Il mago del gelato può rappresentare l'ingresso nel quartiere multiculturale di via Padova, strada che di fatto comincia qualche centinaio di metri prima, come una delle arterie che si dipanano da Piazzale Loreto. "È un porto franco, qua ci passano veramente tutti. Se vai anche solo a prenderci un caffè te ne accorgi", dice Giovanni. Per questo poi finiremo lì, a fare la tappa davvero obbligata del nostro incontro. Prima però c'è un altro posto fondamentale che ci tengono a mostrarmi. Si chiama La Sabbia ed è il loro studio, posto nella cantina di un condominio di fronte al bar. È qui che Il mago del gelato è nato ed è qui che ha preso forma Maledetta quella notte, il loro imminente ep di debutto, che presenteranno ad Arca giovedì 19 ottobre: sei brani che partono da una fortissima radice afrobeat per poi infilarci dentro elettronica, funk, disco music, e anche un tocco di noir thriller nella title-track.
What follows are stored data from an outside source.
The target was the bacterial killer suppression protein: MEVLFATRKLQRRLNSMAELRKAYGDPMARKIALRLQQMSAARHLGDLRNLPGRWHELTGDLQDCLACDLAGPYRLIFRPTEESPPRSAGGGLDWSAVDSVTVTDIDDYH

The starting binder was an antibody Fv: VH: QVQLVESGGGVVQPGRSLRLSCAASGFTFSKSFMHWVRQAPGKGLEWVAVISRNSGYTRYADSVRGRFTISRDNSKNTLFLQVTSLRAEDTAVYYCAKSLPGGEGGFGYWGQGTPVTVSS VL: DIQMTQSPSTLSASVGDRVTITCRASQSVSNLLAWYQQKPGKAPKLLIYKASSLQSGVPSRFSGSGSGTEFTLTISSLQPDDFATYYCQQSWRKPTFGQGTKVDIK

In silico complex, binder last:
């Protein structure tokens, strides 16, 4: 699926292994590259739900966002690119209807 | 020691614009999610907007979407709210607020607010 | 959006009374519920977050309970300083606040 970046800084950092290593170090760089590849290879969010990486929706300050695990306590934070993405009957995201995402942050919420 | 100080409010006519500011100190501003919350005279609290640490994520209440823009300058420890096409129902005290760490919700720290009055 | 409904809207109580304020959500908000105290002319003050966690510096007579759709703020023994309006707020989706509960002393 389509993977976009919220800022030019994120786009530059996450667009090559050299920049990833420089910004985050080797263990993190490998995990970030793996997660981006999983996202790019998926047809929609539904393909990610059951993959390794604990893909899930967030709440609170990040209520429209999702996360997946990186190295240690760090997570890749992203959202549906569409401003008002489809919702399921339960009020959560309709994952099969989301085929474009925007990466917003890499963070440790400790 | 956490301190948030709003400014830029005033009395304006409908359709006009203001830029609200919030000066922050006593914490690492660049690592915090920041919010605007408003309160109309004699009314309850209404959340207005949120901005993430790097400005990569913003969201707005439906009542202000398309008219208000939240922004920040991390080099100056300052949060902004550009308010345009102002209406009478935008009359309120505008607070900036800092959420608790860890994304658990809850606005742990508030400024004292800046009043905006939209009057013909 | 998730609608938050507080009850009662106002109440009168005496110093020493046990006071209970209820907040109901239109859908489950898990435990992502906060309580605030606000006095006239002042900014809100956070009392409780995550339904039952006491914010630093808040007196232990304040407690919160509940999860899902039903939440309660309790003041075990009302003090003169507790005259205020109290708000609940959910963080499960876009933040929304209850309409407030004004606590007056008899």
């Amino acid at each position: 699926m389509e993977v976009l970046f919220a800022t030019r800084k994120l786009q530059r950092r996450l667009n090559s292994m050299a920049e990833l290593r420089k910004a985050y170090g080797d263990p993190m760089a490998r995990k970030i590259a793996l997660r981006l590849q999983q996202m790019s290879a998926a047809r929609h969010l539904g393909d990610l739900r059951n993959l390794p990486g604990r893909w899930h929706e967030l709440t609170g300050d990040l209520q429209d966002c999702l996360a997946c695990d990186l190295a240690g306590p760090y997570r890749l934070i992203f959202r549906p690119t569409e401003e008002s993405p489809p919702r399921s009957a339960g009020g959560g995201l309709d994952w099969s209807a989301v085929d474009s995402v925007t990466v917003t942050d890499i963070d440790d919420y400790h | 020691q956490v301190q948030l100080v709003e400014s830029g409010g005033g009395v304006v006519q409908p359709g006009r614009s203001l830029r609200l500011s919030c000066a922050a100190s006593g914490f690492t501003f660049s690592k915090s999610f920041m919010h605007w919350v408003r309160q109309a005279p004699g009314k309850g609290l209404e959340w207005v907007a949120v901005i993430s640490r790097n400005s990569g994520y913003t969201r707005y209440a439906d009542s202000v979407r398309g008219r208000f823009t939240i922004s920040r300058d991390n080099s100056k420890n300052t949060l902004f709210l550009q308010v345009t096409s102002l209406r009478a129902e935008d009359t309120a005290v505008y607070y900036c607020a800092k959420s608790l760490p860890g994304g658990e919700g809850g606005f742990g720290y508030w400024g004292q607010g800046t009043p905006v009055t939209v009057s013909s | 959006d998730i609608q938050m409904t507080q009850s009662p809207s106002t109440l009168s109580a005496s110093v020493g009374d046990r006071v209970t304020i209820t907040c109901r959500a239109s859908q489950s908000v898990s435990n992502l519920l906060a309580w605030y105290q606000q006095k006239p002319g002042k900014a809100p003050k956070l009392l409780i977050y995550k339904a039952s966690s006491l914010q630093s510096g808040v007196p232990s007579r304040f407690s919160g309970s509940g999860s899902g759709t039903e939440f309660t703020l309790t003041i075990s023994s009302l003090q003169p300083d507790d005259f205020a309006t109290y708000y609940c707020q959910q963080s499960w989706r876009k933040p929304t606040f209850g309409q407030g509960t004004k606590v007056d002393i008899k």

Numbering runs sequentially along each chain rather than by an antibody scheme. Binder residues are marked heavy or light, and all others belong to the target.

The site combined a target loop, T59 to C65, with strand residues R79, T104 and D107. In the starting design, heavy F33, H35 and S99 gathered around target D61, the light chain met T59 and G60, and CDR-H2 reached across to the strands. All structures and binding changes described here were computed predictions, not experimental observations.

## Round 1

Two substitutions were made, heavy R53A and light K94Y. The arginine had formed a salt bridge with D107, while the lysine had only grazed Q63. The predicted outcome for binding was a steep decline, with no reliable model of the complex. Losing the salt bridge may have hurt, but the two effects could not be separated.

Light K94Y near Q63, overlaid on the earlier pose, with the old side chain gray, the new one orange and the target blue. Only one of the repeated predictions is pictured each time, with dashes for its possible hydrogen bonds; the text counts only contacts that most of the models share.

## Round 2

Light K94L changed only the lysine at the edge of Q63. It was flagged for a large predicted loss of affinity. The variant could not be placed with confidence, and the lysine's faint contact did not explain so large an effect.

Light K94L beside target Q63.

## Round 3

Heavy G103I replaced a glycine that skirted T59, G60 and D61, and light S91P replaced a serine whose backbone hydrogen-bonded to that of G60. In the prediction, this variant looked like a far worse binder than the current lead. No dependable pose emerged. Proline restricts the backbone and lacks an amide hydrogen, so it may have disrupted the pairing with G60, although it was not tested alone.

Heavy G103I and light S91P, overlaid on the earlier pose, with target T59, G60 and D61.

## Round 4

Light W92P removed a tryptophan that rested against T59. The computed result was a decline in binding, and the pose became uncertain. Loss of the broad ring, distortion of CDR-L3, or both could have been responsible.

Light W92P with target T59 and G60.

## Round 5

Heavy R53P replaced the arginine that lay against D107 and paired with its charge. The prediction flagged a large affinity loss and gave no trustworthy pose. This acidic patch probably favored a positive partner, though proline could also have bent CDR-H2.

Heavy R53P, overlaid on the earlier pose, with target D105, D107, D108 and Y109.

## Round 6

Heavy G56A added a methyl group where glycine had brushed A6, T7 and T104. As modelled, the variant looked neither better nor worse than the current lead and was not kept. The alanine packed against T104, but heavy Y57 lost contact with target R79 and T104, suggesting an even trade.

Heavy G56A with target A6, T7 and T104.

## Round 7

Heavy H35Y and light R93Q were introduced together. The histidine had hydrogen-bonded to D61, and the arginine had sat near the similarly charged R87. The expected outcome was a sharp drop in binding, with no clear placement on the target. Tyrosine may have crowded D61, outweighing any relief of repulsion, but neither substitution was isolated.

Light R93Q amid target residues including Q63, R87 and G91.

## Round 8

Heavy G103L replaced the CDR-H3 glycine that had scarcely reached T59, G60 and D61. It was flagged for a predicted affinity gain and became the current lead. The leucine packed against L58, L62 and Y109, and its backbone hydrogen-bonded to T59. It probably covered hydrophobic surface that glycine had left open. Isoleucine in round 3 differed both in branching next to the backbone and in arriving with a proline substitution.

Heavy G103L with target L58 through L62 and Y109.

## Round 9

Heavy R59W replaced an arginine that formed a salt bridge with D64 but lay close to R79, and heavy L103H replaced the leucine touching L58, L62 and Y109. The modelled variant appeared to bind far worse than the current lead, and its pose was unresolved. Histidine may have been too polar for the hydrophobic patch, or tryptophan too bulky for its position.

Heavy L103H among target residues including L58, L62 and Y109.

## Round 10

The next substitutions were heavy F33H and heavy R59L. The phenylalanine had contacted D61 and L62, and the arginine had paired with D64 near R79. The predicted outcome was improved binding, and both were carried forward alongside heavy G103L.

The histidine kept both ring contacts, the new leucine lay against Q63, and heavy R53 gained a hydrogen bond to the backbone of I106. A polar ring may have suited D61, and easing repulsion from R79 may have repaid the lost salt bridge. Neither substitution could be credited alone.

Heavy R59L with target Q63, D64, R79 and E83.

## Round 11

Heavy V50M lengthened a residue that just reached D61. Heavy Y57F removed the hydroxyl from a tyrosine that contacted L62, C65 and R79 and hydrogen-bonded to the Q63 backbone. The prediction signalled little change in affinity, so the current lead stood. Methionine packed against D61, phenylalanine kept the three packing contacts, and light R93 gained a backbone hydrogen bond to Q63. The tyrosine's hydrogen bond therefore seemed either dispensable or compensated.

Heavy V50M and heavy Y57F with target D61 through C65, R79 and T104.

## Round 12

Chi li ha visti allo scorso MI AMI sa di cosa sono capaci.
Dentro a La Sabbia c'è di tutto: alla parete si trovano un vecchio articolo di Maradona ai tempi del Napoli, una foto di Keith Haring enorme, un poster dei Commodores, un piccolo primo piano di Frank Zappa, gli adesivi di gruppi, gruppetti, collettivi e quant'altro del milanese, in un angolo c'è un televisore mezzo scassato con una rediviva PlayStation 2, e poi strumenti su strumenti. Quando entro trovo ad accogliermi il gruppo e Marquis, il loro producer, mentre sullo schermo del pc noto il video appena terminato di Supernature di Cerrone. "Questo posto è nato dalla necessità di alcuni nostri amici musicisti di avere un posto slegato dagli orari fissi della sala prove, quindi hanno cercato un posto dove condividere il materiale, la strumentazione e le loro esperienze. Noi ci siamo conosciuti qui e siamo nati qui, subito dopo la pandemia", mi spiega Alessandro.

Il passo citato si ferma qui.